Calva's father died when he was two years old, and as an adult the self-styled man of letters frequently dropped his paternal surname and introduced himself as "José Zepeda." Salas Chávez describes his mother Elia Zepeda as a "domineering" woman who imposed a regimen of "harsh discipline" throughout his boyhood. In January 1975 the then six-year-old José Luis stumbled upon Elia and his oldest sister in a room of the family home as they were setting out gifts for a Mexican post-Christmas children's holiday known as the Three Wise Men. According to a report prepared by Dr. Rodolfo Rojo Urquieta, head of the expert services division of the Mexico City district attorney's office, Elia smacked José Luis and shattered the toy she had bought for him as punishment. He ran out of the house and began shining shoes in the neighborhood to save up enough money to buy a toy truck as a replacement gift for himself. When he came home, Elia grilled José Luis about the little truck—and upon learning how her son had obtained the item, Calva told investigators, she flew into a rage, beat him again and destroyed the newly purchased toy.
Relations with his family remain strained to this day.
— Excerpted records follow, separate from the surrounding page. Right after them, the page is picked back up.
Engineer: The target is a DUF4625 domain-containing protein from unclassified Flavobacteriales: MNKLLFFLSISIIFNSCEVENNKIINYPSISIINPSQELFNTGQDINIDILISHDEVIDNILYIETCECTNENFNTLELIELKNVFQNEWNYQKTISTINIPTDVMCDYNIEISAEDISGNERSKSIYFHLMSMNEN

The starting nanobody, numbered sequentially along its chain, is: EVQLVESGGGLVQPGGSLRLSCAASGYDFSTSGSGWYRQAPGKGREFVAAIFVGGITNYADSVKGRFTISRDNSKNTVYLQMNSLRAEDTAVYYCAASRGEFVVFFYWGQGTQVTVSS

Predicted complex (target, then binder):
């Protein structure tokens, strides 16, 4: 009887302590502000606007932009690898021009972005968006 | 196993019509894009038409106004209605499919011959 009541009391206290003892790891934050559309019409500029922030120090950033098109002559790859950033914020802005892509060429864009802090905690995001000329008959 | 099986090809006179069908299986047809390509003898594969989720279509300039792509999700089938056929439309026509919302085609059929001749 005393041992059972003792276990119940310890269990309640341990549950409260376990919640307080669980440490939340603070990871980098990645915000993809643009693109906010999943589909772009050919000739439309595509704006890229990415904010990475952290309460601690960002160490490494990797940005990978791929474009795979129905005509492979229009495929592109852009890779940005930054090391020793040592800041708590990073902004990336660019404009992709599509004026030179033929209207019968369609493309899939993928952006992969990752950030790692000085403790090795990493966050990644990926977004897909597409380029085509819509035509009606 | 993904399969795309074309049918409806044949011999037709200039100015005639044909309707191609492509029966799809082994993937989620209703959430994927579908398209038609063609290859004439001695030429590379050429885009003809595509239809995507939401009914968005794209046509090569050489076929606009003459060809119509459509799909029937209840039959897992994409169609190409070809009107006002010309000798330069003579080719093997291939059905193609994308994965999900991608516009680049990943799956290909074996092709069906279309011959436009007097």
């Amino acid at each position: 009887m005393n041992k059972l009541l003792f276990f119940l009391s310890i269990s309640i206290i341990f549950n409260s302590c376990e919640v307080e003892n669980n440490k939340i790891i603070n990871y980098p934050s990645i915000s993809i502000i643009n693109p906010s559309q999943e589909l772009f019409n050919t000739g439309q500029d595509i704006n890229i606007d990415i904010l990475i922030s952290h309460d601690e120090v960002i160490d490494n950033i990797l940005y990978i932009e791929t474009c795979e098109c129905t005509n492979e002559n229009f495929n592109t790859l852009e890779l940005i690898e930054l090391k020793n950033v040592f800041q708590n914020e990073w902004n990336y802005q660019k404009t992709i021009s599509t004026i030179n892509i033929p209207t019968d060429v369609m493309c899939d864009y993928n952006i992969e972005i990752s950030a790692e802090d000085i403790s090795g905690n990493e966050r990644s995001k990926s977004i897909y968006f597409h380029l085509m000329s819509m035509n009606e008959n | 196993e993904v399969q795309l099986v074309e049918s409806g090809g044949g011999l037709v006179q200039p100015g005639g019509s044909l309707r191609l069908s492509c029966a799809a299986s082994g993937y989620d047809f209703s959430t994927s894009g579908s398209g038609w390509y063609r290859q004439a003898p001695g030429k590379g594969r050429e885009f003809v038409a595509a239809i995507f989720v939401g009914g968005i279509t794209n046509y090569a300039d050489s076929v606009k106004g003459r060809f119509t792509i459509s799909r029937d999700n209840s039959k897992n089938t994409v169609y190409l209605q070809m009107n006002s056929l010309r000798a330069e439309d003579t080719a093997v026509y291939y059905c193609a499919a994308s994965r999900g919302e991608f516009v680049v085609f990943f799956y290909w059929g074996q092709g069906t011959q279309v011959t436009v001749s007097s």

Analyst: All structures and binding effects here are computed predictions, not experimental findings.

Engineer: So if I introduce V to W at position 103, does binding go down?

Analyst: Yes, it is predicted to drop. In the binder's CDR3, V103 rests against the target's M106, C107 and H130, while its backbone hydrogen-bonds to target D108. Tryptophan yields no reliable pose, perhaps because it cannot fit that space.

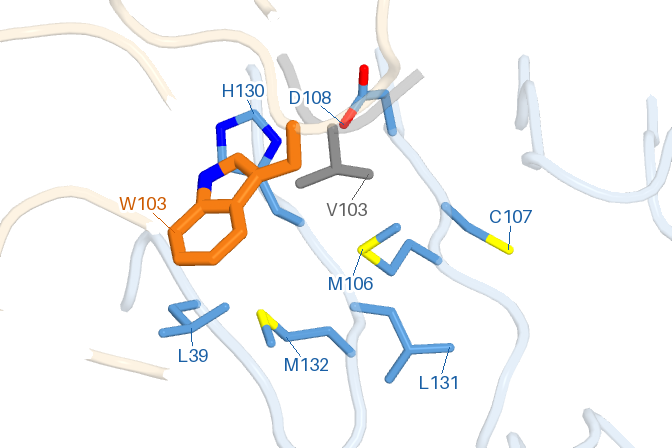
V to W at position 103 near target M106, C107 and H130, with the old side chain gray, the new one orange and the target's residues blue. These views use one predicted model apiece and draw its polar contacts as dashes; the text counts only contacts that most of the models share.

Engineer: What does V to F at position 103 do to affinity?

As the police began their search of his apartment on the morning of Oct. 8, Calva tried to escape the premises and fell from a balcony of his building in the process, and neither Elia nor any of his five siblings has yet visited him at the hospital where he was admitted for his injuries later that day. Elia Zepeda told investigators she wanted nothing to do with her errant son, and his sister Claudia Fabiola declined to speak with NEWSWEEK. When contacted by phone last week, Jorge Calva Zepeda limited himself to one terse comment: "My only crime is to have been the brother of José Luis." If the authorities' accusations are proven in court, the same will never be said of his allegedly homicidal blood relative.